La seguridad tiene una larga tradición en Audi, pues hace ya 75 años los ingenieros de DKW hicieron rodar un F7 por una colina en pro de la seguridad, provocando un vuelco controlado. Desde esta primera prueba de choque (crash-test) llevada a cabo por DKW, una de las cuatro marcas de que dio origen a la creación de Audi, la firma de los cuatro aros siempre ha prestado gran atención a los nuevos sistemas de seguridad.

 

El subcompacto DKW F7 rodó por una colina en Golm, cerca de Potsdam, a finales de 1938. Los ingenieros utilizaron una rampa para volcar el coche como demostración de la seguridad y la estabilidad del modelo. Ante una cámara y espectadores atónitos, el pequeño vehículo dio varias vueltas de campana antes de detenerse, con el motor todavía en marcha y la carrocería prácticamente sin daños.

Este evento marcó el inicio de las pruebas de choque de Audi y las posteriores innovaciones en el área de la seguridad del automóvil. Entre los múltiples hitos destaca el desarrollo de zonas de deformación para reducir el riesgo de lesiones para el conductor y los pasajeros.

Un NSU Prinz de 1958, por ejemplo, ya era capaz de absorber una buena parte de la energía de una colisión frontal en la zona de deformación. El desarrollo del NSU Ro 80 y el primer Audi 100 a finales de 1960 significó el inicio del uso de dummies, maniquíes especiales diseñados para analizar los efectos de un accidente en el cuerpo humano.

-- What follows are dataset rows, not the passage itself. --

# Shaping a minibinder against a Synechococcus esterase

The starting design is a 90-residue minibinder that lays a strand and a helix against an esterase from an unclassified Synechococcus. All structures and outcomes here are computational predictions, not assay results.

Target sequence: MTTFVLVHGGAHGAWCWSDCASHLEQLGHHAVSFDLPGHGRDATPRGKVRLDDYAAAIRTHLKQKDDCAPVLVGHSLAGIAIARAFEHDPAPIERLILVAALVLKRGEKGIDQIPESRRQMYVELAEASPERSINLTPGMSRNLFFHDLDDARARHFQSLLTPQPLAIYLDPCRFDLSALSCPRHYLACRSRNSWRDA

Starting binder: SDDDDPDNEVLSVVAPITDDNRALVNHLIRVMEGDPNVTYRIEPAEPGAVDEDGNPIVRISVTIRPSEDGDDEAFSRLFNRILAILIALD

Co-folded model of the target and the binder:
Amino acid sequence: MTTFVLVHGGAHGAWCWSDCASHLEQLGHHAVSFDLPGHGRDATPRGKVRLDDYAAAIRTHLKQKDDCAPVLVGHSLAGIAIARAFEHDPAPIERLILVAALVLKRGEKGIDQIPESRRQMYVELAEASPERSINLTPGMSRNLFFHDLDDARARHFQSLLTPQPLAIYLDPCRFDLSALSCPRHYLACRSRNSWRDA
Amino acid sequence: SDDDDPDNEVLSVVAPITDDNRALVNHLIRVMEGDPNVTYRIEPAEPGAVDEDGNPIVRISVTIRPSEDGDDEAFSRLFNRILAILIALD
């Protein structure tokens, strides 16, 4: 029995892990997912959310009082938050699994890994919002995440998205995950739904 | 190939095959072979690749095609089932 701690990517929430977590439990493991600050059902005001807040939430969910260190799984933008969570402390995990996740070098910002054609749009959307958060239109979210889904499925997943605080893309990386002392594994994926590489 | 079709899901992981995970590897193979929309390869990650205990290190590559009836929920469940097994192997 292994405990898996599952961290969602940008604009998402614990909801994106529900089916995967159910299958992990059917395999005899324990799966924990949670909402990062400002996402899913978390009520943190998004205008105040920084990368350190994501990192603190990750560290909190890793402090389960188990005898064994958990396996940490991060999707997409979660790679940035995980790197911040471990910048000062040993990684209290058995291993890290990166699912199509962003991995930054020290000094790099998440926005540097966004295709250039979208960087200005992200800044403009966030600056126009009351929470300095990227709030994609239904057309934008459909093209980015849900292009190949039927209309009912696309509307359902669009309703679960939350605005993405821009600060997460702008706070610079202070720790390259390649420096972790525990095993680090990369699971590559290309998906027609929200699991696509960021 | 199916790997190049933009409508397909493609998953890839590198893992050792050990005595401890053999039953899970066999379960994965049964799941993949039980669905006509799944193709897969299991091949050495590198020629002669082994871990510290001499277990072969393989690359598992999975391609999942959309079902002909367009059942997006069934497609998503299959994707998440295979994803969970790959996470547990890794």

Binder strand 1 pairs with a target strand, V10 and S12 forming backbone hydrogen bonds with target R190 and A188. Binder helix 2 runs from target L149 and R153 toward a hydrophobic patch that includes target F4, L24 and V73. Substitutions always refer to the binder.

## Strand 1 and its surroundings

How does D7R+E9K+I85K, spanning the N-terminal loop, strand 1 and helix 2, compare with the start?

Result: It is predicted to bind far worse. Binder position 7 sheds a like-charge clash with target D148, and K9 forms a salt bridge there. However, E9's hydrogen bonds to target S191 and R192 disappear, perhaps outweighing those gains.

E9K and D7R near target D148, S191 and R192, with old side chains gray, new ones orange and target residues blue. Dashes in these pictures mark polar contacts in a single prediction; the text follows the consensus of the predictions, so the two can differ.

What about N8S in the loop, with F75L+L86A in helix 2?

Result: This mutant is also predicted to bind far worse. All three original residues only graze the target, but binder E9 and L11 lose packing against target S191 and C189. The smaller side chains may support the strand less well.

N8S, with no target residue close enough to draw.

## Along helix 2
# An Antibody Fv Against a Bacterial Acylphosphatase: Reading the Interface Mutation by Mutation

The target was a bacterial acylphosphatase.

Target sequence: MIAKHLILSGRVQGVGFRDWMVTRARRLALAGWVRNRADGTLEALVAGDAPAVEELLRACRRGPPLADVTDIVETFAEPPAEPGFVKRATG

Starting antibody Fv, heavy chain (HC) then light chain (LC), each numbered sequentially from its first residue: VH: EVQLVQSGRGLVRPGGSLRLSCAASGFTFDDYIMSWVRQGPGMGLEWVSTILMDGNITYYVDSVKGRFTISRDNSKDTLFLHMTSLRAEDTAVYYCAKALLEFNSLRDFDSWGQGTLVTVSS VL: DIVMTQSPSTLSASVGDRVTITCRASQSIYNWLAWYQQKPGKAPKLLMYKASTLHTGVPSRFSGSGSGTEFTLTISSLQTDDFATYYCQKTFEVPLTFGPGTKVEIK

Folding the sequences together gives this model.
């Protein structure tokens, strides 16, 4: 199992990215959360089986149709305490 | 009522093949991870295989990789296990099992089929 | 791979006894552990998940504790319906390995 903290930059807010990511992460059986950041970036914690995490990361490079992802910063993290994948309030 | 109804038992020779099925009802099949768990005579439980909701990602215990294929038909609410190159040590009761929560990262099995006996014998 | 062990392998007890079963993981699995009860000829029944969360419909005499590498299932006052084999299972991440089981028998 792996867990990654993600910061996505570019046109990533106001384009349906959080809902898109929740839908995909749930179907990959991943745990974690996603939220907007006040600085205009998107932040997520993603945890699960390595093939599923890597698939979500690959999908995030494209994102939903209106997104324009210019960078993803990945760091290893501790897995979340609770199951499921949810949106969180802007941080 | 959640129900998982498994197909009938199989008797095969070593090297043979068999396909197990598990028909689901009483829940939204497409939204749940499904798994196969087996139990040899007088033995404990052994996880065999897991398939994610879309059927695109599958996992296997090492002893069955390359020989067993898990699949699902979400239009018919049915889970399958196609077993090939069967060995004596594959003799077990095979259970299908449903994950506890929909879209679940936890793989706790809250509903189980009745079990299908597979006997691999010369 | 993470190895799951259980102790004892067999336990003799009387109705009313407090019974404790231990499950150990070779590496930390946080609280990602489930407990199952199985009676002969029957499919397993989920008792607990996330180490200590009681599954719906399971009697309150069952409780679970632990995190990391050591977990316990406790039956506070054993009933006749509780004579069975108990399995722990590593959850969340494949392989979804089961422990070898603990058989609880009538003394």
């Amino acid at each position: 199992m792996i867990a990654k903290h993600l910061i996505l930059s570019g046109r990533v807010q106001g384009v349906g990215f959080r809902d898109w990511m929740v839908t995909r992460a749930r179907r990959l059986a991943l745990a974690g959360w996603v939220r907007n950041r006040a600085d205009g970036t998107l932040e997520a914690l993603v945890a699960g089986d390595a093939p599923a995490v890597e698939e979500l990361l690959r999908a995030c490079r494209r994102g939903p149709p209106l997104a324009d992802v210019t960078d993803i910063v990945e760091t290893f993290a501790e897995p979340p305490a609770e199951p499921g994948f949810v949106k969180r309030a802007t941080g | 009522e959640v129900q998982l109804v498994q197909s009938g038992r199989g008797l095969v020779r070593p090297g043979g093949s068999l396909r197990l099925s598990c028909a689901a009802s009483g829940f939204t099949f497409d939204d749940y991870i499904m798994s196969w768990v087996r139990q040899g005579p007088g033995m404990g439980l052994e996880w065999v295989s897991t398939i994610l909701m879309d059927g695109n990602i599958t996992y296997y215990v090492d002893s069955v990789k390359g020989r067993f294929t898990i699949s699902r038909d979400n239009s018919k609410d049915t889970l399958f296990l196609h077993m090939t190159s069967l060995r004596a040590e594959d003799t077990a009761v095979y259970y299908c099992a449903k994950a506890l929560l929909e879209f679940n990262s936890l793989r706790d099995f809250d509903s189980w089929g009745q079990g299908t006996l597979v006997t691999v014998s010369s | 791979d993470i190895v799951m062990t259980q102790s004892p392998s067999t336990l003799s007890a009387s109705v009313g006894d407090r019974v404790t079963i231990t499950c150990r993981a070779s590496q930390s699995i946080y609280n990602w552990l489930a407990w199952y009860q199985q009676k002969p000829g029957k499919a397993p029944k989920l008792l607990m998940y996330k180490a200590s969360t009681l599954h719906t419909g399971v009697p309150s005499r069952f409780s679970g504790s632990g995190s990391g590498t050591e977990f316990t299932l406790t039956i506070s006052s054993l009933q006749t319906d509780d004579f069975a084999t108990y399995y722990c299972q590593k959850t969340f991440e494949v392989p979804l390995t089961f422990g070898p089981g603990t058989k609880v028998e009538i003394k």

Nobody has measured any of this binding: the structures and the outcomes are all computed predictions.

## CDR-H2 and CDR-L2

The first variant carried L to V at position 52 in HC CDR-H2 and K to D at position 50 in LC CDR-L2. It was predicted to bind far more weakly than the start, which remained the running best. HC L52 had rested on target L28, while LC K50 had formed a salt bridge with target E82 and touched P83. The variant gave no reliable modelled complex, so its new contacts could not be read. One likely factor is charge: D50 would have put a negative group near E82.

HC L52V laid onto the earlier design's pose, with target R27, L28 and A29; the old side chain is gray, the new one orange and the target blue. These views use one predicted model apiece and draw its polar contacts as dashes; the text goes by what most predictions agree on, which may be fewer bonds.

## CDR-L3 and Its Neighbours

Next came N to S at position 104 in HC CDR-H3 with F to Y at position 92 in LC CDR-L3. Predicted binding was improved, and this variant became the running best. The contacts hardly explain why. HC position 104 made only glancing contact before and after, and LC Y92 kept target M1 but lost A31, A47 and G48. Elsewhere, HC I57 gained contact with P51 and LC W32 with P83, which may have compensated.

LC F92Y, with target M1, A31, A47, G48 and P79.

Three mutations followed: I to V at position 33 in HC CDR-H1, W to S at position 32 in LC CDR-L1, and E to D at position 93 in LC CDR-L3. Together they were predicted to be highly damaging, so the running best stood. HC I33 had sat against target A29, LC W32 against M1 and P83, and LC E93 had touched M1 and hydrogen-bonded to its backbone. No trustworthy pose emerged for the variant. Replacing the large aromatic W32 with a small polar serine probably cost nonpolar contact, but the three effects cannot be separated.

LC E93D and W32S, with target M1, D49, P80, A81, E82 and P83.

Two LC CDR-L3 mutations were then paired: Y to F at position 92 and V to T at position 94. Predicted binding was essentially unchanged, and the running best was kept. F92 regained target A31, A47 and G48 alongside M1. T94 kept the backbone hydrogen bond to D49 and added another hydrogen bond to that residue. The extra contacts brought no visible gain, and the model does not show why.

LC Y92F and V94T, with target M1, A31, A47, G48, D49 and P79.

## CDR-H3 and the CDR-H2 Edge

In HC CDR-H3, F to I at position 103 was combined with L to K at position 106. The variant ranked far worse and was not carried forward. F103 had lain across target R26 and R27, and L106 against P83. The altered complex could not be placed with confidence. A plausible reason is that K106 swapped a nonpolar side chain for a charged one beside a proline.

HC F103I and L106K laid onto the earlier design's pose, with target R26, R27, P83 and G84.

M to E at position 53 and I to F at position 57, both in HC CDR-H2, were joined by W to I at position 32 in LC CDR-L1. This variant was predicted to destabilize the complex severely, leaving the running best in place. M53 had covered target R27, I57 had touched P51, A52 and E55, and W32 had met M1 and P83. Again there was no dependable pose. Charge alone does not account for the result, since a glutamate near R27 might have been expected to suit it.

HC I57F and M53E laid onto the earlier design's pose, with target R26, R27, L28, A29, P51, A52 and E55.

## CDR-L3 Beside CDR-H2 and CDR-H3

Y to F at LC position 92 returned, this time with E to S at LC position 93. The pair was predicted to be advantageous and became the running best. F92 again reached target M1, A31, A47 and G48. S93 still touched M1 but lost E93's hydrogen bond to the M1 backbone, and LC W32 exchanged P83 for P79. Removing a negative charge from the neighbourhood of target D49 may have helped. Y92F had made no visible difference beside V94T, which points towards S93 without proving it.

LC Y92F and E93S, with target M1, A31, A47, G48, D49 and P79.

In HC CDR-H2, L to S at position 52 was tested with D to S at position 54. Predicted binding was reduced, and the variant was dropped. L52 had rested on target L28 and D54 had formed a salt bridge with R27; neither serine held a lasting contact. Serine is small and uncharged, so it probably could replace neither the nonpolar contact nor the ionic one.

Para que los resultados de un choque fueran aún más reproducibles, Audi inauguró el primer laboratorio de pruebas de choque en Ingolstadt en 1970. Pese a sus numerosas modificaciones, todavía está en uso hoy en día. Las mediciones se hicieron cada vez más precisas con el tiempo, y esto, junto con el uso de la tecnología de cámaras habilitadas para la investigación de accidentes, mejoró el análisis de los puntos débiles de un coche.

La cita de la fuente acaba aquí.